• Work to be completed: Locate each line below that includes "ones" and reproduce it.

Segment Start: Data to use

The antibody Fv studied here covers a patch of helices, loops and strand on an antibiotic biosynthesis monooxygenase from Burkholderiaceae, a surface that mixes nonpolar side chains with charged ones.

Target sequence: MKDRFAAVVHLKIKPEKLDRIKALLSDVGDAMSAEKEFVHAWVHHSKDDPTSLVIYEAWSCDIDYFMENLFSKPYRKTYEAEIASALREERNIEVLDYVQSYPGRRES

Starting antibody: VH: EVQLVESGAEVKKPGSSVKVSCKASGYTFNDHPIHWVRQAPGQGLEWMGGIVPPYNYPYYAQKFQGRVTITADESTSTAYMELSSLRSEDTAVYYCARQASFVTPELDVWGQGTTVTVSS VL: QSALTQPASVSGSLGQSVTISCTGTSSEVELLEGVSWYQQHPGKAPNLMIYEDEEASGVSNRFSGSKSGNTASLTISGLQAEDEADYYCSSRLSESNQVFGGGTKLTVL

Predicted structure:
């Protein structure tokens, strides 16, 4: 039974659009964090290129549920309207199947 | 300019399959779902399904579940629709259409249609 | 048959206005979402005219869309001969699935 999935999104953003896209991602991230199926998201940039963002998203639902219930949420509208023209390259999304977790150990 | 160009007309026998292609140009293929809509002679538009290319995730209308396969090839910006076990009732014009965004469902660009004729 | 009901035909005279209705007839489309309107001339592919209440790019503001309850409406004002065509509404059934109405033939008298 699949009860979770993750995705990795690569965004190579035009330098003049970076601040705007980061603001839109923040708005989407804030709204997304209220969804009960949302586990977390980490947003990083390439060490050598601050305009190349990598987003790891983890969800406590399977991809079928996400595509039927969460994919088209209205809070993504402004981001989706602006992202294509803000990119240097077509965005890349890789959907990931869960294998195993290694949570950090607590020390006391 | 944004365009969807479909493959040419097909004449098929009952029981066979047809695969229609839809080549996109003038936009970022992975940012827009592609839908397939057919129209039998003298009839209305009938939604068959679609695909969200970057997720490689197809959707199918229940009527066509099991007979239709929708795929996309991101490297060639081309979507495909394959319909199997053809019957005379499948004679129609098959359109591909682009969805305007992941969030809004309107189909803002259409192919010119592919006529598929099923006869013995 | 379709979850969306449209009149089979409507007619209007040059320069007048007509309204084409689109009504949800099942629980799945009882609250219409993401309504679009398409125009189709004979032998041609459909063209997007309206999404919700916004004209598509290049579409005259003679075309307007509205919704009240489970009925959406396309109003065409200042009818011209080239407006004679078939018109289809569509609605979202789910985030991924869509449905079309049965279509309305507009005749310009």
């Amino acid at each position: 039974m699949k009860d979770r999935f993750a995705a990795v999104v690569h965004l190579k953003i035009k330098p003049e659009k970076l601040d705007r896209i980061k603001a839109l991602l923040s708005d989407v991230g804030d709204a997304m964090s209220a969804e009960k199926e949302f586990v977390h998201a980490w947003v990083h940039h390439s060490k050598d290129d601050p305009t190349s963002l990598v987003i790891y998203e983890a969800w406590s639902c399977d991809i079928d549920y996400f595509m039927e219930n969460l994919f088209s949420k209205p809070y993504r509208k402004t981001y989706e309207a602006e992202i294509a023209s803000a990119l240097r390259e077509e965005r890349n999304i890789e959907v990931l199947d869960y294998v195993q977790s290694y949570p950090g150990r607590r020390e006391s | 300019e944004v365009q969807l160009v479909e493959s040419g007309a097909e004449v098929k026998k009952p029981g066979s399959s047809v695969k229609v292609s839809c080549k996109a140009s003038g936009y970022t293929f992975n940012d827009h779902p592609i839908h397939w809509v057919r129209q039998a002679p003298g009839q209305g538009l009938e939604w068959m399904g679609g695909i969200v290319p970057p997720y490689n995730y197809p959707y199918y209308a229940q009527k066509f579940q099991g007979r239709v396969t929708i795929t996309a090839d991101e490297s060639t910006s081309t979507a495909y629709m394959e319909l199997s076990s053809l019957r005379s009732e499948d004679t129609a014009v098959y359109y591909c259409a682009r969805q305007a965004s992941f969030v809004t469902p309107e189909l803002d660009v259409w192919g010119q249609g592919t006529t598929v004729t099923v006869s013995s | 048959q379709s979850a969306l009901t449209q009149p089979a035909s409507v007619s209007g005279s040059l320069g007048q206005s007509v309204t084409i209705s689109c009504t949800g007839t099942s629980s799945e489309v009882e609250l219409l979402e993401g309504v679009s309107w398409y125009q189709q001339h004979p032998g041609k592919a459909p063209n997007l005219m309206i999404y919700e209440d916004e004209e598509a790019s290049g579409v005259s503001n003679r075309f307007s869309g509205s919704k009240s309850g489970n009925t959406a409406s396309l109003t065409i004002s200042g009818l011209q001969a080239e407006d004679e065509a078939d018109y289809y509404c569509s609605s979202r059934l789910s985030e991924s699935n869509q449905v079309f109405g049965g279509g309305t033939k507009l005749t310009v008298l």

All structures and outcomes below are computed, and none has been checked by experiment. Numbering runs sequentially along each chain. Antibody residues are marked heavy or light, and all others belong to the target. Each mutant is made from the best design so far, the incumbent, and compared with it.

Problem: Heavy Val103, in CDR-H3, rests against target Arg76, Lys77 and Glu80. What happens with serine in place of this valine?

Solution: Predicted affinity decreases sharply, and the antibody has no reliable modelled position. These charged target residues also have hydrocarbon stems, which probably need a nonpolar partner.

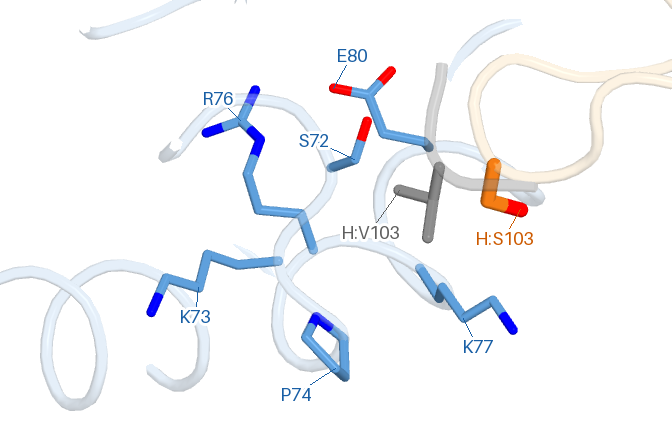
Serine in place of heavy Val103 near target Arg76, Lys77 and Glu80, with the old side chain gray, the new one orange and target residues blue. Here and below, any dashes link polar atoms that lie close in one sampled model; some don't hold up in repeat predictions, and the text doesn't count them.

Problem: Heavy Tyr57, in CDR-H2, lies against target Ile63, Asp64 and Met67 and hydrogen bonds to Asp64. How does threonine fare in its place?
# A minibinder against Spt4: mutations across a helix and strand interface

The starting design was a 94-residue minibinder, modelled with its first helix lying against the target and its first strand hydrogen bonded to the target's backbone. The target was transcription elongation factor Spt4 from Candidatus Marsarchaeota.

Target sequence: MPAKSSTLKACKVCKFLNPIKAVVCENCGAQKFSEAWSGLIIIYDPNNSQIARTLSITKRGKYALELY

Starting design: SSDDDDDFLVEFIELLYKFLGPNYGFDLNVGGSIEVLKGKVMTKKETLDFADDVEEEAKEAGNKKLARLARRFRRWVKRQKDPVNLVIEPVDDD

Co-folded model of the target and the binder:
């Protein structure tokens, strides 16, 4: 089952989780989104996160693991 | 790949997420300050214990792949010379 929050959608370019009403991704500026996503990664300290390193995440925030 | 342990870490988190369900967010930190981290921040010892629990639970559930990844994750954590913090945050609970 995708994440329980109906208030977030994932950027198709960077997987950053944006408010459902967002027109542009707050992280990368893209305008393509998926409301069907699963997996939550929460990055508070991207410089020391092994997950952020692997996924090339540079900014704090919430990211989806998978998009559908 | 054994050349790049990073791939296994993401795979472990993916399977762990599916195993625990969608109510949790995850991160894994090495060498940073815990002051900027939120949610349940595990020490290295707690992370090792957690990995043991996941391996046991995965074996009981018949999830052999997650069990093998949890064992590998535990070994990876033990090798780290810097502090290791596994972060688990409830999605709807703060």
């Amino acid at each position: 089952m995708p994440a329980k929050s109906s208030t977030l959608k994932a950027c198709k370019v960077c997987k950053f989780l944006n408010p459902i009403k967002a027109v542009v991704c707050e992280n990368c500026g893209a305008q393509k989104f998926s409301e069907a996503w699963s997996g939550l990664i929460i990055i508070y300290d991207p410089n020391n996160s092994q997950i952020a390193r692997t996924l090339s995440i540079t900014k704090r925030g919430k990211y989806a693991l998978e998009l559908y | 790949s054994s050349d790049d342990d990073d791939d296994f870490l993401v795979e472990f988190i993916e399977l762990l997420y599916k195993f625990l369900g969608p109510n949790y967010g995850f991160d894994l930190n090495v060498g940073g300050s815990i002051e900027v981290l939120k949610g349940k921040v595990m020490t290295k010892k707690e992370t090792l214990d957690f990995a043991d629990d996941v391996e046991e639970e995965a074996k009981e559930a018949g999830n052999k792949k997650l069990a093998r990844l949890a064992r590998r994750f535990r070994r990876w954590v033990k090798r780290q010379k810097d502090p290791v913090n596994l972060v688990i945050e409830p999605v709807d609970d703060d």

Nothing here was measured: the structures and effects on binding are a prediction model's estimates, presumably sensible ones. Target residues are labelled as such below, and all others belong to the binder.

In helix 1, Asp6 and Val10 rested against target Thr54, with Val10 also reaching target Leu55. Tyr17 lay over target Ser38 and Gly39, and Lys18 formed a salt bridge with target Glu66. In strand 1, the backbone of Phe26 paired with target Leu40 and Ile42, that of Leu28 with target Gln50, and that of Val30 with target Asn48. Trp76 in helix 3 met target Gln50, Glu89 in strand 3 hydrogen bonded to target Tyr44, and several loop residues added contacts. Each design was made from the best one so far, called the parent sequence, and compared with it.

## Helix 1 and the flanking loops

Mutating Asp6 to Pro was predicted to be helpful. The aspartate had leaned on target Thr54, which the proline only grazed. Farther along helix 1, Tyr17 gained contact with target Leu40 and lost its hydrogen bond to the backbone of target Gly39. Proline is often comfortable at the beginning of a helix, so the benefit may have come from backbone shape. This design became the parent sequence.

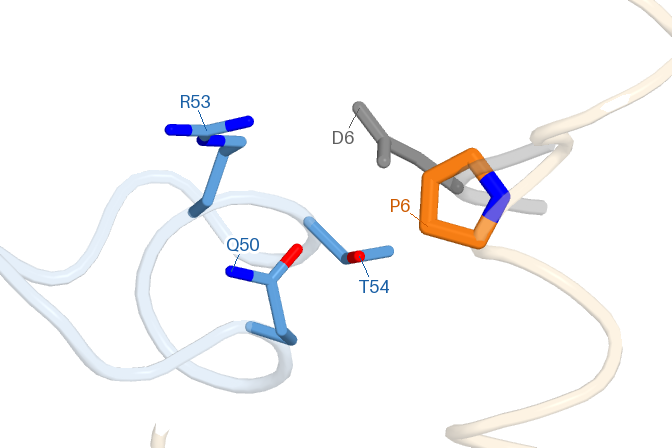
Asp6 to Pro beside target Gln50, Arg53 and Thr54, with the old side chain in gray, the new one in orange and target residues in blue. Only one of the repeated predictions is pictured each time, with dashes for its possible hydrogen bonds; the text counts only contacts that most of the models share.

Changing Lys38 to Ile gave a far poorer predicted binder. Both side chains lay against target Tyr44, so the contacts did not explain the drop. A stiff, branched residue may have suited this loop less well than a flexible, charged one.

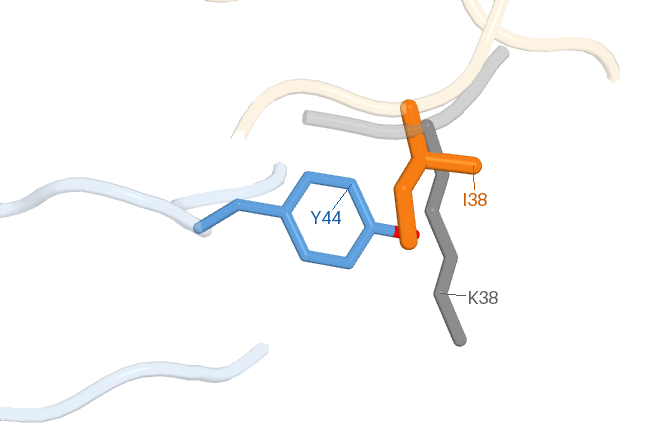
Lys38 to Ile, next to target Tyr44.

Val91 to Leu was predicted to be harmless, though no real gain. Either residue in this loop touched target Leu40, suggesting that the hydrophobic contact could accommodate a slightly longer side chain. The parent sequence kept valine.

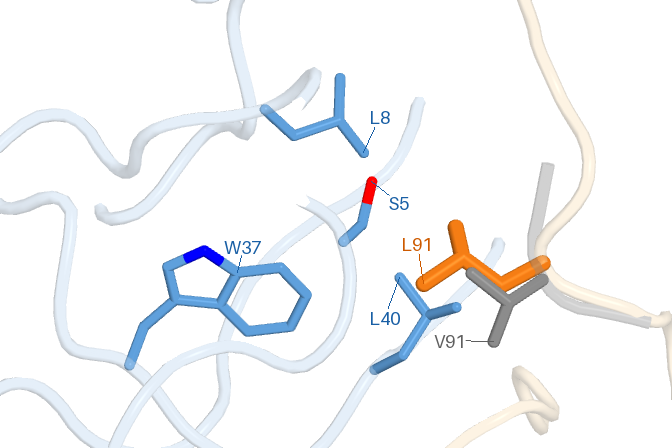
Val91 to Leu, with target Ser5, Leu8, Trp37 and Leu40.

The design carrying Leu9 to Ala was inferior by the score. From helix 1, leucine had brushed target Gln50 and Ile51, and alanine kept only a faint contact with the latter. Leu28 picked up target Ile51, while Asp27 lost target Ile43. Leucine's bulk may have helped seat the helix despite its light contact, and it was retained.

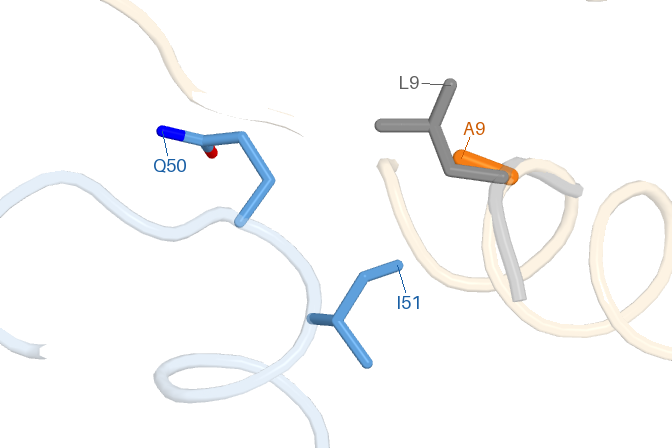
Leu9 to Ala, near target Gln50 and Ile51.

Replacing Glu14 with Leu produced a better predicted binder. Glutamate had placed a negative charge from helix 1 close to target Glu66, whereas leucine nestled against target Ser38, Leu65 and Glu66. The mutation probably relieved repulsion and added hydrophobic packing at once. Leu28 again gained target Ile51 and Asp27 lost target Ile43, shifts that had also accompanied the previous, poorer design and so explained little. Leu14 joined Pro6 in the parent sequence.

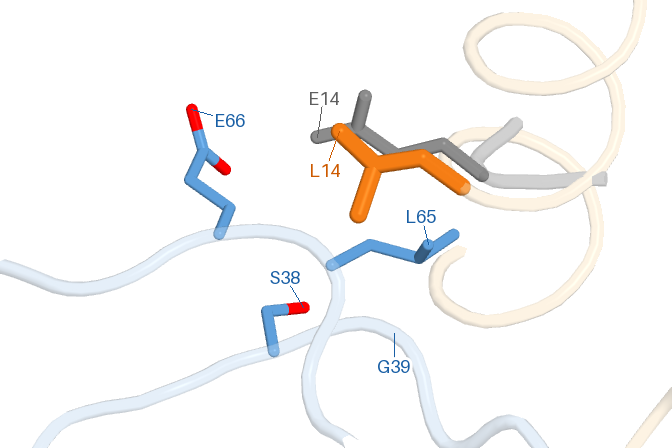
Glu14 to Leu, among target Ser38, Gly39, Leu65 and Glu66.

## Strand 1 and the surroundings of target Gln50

Segment End: Data to use

• Task response:
The antibody Fv studied here covers a patch of helices, loops and strand on an antibiotic biosynthesis monooxygenase from Burkholderiaceae, a surface that mixes nonpolar side chains with charged ones.
Nothing here was measured: the structures and effects on binding are a prediction model's estimates, presumably sensible ones. Target residues are labelled as such below, and all others belong to the binder.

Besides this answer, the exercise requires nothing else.